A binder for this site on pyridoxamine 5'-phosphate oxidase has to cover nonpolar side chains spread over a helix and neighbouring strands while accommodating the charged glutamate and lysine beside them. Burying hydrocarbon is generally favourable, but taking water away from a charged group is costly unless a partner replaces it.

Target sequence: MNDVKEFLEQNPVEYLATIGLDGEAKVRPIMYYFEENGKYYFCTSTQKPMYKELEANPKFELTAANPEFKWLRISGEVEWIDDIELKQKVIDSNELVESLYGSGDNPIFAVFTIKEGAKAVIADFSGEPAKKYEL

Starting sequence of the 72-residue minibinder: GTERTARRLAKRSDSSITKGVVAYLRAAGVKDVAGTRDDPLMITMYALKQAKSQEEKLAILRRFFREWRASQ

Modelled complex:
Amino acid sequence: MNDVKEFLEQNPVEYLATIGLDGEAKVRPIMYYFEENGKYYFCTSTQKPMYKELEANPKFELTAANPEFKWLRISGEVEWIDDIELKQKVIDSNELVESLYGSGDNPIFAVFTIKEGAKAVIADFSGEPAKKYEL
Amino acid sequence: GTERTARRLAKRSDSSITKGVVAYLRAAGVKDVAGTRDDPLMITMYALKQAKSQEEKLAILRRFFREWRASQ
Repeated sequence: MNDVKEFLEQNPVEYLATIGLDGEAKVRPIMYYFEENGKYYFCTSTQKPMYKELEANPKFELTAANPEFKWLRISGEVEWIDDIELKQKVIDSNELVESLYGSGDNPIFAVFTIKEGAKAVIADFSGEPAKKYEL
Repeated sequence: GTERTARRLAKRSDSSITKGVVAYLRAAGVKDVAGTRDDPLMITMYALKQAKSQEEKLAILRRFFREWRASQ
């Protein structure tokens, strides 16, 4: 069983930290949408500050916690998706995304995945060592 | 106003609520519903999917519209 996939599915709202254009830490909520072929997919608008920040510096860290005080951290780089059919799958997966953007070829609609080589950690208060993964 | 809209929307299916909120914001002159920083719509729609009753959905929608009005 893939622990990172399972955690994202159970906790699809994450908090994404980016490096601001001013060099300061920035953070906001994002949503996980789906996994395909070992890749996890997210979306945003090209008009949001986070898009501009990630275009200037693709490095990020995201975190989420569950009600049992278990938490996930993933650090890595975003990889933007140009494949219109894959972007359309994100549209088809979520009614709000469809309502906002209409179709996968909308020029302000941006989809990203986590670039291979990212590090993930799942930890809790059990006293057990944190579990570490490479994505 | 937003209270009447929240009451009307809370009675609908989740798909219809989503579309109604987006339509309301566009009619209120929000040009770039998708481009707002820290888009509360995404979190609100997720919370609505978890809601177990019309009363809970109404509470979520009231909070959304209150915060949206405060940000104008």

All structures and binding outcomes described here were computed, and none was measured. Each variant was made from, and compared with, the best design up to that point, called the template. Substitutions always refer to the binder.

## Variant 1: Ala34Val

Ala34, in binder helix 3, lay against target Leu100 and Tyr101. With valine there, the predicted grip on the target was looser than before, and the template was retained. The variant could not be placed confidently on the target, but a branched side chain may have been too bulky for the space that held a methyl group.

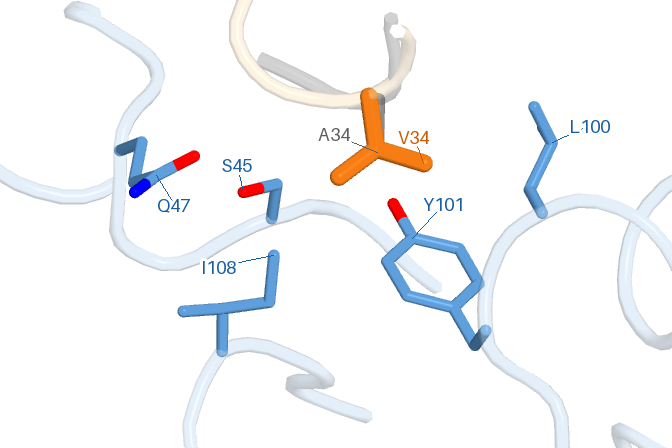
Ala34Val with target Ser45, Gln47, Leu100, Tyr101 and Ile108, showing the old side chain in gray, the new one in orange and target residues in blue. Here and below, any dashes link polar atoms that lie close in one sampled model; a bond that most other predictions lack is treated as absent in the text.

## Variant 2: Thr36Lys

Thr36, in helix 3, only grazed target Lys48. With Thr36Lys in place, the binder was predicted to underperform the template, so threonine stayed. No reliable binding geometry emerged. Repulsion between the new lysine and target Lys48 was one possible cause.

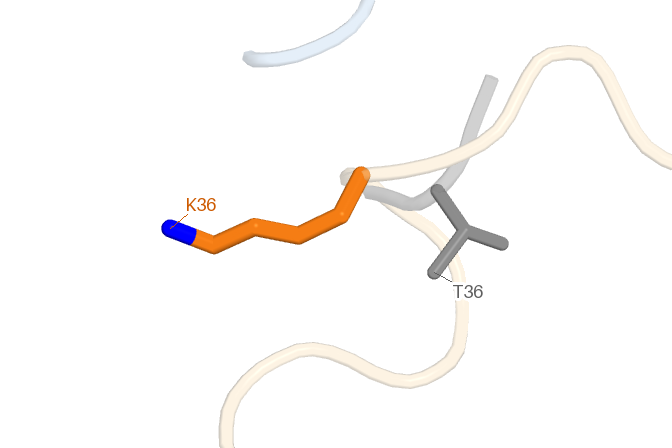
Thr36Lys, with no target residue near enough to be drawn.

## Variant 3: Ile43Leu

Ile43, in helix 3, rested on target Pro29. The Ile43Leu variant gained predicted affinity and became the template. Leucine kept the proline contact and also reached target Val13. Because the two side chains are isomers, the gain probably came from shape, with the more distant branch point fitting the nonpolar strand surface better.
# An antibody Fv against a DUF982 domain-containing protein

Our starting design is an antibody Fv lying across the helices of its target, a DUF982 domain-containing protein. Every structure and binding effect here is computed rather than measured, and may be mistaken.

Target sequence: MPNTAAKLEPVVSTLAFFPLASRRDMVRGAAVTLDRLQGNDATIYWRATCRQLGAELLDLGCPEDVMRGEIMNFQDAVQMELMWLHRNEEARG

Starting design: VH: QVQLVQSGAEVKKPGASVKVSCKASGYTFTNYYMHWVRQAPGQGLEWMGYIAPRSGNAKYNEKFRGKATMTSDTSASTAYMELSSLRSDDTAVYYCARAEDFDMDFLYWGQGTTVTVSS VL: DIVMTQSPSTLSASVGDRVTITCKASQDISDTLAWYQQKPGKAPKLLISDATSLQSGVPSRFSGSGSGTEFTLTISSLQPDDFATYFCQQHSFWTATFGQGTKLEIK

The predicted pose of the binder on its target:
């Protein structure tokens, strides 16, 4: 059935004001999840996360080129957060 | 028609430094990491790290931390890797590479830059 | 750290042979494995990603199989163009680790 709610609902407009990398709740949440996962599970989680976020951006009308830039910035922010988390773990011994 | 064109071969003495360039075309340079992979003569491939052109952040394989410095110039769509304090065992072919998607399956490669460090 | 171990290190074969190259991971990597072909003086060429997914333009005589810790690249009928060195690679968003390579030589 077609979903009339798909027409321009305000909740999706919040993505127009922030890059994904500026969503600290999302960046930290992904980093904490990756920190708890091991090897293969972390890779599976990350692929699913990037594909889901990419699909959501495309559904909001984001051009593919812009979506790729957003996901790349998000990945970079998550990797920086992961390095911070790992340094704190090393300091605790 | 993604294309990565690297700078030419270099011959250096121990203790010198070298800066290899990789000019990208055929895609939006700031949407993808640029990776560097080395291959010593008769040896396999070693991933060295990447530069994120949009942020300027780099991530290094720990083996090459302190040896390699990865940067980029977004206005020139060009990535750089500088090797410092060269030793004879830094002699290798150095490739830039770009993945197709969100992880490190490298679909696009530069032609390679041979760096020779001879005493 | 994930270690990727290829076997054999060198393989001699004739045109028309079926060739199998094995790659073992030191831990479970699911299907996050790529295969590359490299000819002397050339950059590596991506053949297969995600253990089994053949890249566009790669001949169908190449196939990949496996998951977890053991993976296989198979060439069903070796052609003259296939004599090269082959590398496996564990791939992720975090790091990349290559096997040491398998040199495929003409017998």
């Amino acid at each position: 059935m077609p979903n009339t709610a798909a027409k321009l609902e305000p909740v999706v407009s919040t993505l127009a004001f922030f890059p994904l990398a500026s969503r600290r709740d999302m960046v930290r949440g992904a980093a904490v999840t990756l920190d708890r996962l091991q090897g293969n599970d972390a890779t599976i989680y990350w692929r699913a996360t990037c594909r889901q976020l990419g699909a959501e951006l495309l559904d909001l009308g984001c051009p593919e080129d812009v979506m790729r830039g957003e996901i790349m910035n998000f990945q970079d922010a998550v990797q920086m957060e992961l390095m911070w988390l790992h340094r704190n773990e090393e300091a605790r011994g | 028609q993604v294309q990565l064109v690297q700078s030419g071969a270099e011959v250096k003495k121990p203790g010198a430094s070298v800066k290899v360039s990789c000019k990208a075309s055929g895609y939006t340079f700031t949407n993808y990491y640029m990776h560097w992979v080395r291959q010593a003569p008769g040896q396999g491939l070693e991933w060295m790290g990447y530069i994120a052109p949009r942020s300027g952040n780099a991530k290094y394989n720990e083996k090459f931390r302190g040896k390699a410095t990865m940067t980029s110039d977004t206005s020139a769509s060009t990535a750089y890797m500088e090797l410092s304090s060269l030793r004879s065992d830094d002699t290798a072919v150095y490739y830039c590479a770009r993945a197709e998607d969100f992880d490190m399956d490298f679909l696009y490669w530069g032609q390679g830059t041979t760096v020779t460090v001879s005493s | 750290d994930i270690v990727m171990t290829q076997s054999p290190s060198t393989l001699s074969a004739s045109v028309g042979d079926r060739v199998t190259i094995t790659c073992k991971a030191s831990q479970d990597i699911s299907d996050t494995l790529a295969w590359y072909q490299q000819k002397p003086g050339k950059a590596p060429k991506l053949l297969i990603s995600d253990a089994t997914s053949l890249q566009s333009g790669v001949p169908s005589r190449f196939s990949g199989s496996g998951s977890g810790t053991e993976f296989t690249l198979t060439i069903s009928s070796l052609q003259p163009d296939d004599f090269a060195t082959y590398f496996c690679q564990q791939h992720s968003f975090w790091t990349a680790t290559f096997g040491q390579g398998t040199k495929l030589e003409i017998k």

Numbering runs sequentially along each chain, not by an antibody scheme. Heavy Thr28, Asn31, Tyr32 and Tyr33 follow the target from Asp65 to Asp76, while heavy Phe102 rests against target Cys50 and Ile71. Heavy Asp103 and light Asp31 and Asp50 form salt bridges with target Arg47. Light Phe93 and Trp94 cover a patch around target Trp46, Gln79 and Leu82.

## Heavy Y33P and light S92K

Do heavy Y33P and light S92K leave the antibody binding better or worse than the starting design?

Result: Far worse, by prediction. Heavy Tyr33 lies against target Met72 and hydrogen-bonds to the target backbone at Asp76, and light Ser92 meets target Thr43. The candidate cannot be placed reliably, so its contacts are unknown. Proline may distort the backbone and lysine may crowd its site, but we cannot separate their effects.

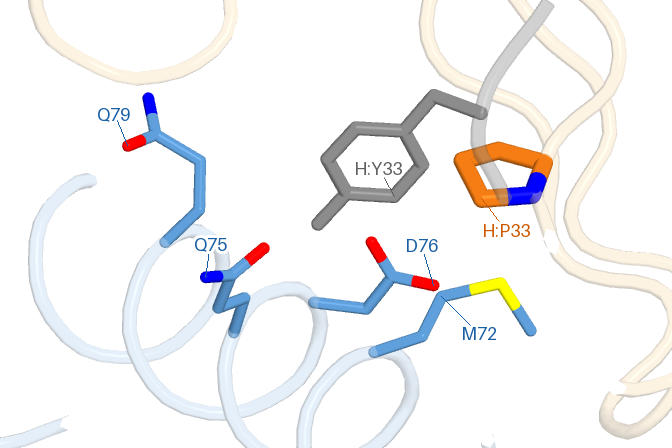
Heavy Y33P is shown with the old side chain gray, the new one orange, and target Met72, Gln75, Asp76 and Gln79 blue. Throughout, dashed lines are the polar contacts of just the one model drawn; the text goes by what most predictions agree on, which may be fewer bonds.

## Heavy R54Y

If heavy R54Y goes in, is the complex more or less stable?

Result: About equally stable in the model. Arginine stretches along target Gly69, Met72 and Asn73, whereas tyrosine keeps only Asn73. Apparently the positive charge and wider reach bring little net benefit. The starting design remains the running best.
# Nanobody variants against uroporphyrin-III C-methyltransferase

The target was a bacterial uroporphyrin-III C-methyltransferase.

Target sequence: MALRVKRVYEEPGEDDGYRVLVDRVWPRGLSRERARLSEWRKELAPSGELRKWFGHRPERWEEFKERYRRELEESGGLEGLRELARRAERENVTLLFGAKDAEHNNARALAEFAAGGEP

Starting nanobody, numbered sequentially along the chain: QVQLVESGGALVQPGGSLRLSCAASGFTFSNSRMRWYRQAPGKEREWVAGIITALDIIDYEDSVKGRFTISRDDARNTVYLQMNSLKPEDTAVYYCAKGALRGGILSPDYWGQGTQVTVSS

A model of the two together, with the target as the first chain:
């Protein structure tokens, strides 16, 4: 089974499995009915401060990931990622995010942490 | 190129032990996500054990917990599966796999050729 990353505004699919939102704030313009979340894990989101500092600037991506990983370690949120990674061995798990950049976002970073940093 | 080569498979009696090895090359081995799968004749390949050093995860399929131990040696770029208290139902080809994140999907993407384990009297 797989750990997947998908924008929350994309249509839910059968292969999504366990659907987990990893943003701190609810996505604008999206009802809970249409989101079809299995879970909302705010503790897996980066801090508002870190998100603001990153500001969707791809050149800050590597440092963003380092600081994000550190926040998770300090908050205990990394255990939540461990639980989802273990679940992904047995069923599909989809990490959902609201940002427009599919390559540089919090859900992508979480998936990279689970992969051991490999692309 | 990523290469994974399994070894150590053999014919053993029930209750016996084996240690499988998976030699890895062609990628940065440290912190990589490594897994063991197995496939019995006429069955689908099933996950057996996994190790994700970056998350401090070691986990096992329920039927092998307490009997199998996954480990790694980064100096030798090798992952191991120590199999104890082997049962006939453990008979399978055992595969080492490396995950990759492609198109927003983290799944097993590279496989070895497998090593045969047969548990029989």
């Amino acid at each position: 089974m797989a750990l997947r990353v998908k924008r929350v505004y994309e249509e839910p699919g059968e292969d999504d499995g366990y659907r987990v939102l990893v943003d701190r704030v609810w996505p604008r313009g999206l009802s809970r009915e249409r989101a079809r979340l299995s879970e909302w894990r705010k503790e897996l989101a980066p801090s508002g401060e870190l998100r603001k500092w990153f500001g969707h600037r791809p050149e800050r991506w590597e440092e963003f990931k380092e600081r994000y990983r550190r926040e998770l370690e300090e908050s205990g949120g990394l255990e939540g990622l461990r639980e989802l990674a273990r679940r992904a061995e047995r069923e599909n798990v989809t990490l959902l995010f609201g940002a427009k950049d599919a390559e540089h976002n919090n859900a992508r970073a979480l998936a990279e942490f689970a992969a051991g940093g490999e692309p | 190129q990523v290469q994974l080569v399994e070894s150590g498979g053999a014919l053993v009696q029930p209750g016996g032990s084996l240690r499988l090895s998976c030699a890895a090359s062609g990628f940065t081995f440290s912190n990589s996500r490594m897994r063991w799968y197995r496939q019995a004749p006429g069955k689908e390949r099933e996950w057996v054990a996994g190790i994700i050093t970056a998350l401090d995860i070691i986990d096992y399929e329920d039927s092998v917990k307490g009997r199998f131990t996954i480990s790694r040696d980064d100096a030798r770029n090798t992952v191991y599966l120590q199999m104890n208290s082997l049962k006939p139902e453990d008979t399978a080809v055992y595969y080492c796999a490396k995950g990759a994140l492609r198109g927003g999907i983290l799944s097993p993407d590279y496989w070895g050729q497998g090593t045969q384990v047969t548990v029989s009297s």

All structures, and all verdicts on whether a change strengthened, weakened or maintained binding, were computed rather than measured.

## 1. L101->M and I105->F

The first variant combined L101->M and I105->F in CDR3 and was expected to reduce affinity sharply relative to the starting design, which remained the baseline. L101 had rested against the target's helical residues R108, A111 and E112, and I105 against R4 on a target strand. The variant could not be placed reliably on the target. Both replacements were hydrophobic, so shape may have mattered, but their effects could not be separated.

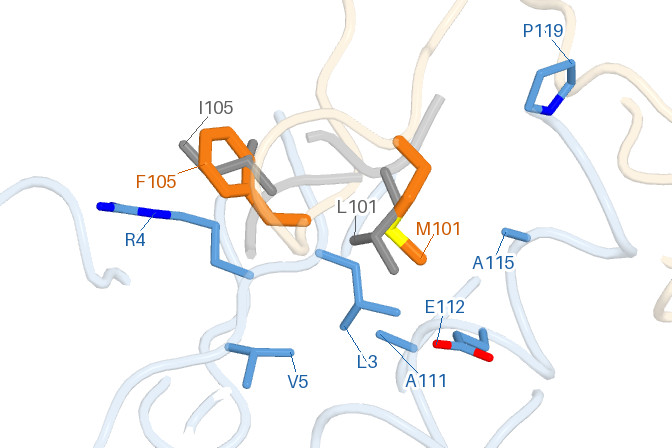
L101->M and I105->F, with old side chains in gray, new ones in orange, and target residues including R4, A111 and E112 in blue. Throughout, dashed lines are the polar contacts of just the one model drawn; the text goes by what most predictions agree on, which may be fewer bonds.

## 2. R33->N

####

Task brief
Report the count of lines in the entries that contain the string "containing", and nothing besides it.

Written answer
2